◆ WHAT YOU WILL DO:
In the records below, find the line that contains "L109H and Y111M near" and repeat it, along with each line after it, exactly as written.

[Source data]
= = = =

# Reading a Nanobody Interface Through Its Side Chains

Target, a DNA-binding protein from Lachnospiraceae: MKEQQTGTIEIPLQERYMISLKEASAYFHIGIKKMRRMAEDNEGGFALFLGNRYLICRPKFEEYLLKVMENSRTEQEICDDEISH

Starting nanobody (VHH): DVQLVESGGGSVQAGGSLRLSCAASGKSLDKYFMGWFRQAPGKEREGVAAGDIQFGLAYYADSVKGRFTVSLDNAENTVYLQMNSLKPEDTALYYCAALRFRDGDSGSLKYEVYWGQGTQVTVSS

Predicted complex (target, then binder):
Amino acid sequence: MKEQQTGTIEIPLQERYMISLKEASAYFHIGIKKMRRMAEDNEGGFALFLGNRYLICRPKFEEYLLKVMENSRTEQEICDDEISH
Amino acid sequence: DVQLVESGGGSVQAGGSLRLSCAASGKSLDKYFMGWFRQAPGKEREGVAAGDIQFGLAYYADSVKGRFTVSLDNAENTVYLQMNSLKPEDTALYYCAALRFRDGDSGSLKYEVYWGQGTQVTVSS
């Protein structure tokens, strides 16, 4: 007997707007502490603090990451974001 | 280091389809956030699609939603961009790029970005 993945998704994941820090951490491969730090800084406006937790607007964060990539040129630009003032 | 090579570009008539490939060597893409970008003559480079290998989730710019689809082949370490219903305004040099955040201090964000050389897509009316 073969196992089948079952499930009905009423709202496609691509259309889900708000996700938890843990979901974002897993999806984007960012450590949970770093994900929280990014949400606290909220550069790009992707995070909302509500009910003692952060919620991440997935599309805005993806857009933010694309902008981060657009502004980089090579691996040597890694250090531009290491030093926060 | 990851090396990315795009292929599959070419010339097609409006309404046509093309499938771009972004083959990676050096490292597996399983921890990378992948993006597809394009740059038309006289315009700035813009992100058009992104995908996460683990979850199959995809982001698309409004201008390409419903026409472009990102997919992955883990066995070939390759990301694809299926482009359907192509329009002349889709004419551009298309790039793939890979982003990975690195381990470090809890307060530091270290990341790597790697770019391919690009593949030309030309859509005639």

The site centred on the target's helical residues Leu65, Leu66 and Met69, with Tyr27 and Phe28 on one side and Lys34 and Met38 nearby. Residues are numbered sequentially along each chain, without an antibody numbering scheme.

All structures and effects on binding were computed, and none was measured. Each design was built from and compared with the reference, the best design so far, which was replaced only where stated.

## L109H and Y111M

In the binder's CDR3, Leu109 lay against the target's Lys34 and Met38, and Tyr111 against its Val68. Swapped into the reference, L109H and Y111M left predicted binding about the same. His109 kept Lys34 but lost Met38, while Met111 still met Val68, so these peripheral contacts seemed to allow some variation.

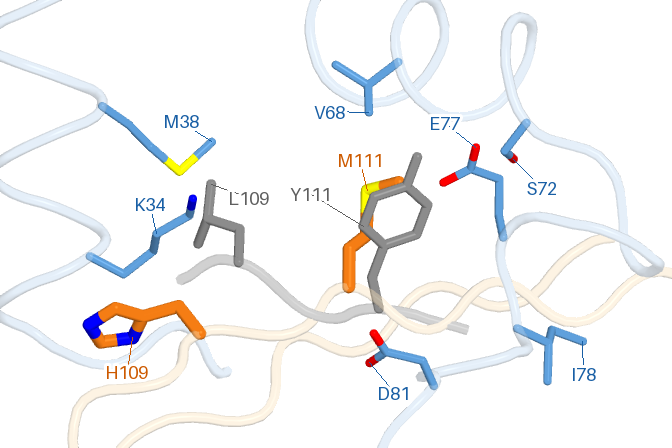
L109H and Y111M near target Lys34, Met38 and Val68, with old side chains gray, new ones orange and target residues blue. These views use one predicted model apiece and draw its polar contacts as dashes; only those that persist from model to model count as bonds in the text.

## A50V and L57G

= = = =

◆ RESPONSE AREA:
L109H and Y111M near target Lys34, Met38 and Val68, with old side chains gray, new ones orange and target residues blue. These views use one predicted model apiece and draw its polar contacts as dashes; only those that persist from model to model count as bonds in the text.

## A50V and L57G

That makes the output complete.